Remois , qui n'a pas connu la Brasserie Du Boulingrin et son amblématique patron René chez on pouvait se présenter à point d'heure pour manger (j'en ai fait plusieurs fois l'expérience).
À quelques jours de la fermeture de la brasserie du Boulingrin qui devrait renaître dans un autre local, Pierre Leleu nous raconte l'histoire de la brasserie créée par son grand-père.
C'est non sans une émotion certaine que Pierre Leleu, 65 ans, a retrouvé l'ambiance des halles Boulingrin il y a quelques semaines. Un peu navré pourtant ce samedi-là de ne pas pouvoir aller boire une coupe au bar de la brasserie du Boulingrin, bientôt condamnée à quitter les lieux, il nous a parlé de ce temple qu'il a bien connu et où il est né. Une brasserie créée en 1925 par ses grands-parents.
« C'est mon grand-père Elie Leleu, qui, en 1925, a créé « Le Boulingrin » avec son épouse Claire, soit quatre ans avant l'ouverture des halles. C'était un bar à l'origine où les gens pouvaient manger sur commande et qui organisait tous les dimanches un concert symphonique avec apéritif et soirée. »
C'est leur fils unique, René qui a repris l'affaire en 1940. « Si c'est lui qui avait de la gueule, comme on dit, homme de contact, jovial, qui offrait une petite coupe de l'amitié aux parents et une grenadine aux enfants ; c'est grâce à ma mère, née Marguerite Cortet, courageuse et volontaire, un vrai chef, que la brasserie s'est développée. Au départ, en effet, ils se contentaient de réchauffer les plats amenés par les commerçants des halles qui leur achetaient seulement des frites vendues dans une baraque donnant sur la rue et tenue par Elie. Assez vite, ma mère a commencé par proposer un plat du jour puis un menu avant de constituer une vraie brigade de cuisine avec un chef, André Jacobé, avant de retourner à la caisse. »
Dans l'établissement, René et Marguerite étaient aidés de leurs trois enfants : Jacqueline, Madeleine et Pierre. Ils faisaient jusqu'à 300 couverts.

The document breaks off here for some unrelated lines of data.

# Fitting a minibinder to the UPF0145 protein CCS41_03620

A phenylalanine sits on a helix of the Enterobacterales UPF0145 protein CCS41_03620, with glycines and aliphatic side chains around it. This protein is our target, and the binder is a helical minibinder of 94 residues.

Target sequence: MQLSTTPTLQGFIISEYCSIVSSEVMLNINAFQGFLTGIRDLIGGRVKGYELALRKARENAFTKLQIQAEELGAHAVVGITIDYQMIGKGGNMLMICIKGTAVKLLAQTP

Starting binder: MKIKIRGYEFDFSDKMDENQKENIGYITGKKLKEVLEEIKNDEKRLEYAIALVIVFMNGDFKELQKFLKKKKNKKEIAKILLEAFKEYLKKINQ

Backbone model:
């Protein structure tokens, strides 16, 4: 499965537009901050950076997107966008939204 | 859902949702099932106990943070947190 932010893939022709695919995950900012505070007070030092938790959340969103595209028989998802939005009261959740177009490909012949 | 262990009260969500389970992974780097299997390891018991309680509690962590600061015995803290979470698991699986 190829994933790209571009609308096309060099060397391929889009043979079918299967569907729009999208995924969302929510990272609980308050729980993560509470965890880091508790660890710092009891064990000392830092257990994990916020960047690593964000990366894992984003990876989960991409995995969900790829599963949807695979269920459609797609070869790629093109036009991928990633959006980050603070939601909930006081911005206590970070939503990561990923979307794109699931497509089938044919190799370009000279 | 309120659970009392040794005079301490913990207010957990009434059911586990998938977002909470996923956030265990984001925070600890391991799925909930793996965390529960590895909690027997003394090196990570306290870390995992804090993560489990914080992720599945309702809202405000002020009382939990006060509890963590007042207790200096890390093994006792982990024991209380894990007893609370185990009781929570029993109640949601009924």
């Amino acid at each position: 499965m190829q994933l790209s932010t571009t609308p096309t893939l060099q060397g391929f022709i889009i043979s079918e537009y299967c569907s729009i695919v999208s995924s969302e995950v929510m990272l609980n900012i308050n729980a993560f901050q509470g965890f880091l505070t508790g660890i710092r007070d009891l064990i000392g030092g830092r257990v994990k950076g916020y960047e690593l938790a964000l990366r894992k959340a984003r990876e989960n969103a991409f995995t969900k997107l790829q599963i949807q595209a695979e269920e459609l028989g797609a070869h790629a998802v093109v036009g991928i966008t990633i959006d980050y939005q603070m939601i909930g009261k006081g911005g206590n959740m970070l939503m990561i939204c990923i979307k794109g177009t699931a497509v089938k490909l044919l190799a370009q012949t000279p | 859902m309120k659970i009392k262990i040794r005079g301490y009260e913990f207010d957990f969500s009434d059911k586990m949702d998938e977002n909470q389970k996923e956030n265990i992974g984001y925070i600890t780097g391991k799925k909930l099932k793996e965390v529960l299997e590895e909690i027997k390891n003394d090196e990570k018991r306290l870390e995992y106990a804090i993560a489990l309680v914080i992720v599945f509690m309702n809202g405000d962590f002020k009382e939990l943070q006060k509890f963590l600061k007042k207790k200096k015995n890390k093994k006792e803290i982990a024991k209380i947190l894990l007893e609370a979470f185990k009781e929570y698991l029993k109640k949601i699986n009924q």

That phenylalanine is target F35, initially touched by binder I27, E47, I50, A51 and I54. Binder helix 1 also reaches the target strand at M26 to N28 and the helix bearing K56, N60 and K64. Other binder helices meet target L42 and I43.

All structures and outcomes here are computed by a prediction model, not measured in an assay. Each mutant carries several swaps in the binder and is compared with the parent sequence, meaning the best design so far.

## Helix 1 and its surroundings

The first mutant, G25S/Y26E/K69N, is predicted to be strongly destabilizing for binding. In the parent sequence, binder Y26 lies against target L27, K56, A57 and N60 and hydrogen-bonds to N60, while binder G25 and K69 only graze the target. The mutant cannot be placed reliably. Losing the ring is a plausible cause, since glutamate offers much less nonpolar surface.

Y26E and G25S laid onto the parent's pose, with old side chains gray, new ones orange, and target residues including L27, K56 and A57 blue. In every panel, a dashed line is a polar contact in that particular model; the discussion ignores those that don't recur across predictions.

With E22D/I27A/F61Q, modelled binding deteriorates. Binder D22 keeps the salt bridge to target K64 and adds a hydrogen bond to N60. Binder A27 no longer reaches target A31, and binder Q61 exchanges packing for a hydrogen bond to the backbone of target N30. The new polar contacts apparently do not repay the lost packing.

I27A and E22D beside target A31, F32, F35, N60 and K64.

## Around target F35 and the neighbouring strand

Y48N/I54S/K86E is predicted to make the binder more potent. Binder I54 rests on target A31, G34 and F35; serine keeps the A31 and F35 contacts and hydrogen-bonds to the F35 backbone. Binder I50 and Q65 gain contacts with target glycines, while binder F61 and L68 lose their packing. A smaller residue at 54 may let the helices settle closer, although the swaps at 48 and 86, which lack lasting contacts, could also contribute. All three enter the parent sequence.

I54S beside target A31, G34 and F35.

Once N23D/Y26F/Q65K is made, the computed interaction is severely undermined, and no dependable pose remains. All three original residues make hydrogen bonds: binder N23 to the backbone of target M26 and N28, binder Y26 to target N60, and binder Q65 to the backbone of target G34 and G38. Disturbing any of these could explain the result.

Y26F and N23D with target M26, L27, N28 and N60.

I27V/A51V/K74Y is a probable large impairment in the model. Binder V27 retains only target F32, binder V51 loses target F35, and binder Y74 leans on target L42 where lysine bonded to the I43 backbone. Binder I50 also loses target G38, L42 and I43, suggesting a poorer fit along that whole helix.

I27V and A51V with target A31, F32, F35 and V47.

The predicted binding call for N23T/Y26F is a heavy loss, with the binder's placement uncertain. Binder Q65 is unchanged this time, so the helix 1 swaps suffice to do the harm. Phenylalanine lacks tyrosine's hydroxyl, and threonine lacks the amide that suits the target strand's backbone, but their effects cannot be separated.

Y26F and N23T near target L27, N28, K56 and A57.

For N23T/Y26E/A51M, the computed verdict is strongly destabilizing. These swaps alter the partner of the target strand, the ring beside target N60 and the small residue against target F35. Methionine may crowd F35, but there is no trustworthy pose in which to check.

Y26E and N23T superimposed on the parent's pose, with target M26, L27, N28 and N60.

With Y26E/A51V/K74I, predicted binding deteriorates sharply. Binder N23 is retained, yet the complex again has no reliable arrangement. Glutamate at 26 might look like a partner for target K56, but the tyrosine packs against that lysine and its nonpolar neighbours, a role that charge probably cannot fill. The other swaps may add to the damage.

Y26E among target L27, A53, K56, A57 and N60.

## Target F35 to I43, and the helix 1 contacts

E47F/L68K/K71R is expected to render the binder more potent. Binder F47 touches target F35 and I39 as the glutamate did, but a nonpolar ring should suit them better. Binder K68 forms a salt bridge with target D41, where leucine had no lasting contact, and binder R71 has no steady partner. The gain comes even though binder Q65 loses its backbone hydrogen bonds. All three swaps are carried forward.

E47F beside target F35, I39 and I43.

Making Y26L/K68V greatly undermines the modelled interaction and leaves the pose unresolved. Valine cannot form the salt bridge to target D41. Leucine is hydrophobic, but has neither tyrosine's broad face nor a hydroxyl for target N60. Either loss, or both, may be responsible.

Restaurant le midi et le soir, le Boulingrin nommé « Chez Leleu-Brasserie du Boulingrin » redevenait bar le matin avec casse-croûte dès 6 heures du matin et même soupe à l'oignon gratinée dès 3 heures à la sortie des cabarets.
Pas question de lambiner
Né dans la brasserie, Pierre Leleu y a passé son enfance. « Quand je rentrais de l'école Jeanne-d'Arc, j'avais mon petit coin de table pour faire les devoirs. Quand j'avais bien travaillé, on m'emmenait faire les courses aux halles. Un émerveillement. Les poissonniers faisaient revivre poissons et crustacés au milieu des algues et d'une épaisse couche de glace formée de mille glaçons. Les bouchers suspendaient derrière eux à des crochets des morceaux de viande. Les fromagers envahissaient leurs vitrines de fromages de tout l'hexagone sans oublier les maroilles aux vendanges. Les maraîchers présentaient leurs fruits et légumes comme un peintre avec sa palette de couleurs. Il y avait la souriante Mado avec les fleurs de son jardin… »
Pierre Leleu se souvient aussi des hurlements de son père qui interpellait Larue de l'autre côté de la rue pour qu'il vienne répondre au téléphone ; les conversations sans fin avec le père Eugène Budes le poissonnier qui passait presque plus de temps chez Leleu que dans son commerce juste en face. Il se rappelle aussi qu'ayant terminé l'armée un 30 novembre à 8 h 05, il n'eut même pas le temps de dire bonjour. On lui a demandé de se mettre au boulot immédiatement.
Au chapitre des souvenirs, le fils de René Leleu se rappelle encore le bon temps quand les cirques Pinder, Zavatta et Jean Richard stationnaient sur le Boulingrin. Ou quand, en 1978, Claude Lamblin (PCF) et Jacques Kosciusko-Morizet (RPR), tous les deux candidats aux législatives, étaient en même temps dans la brasserie et qu'il fallait faire comme si de rien n'était.
Pour la famille Leleu, l'histoire s'est arrêtée en 1979 avec le départ à la retraite de René et la reprise par M. Allias qui fit rapidement faillite, l'établissement restant alors fermé pas mal de temps.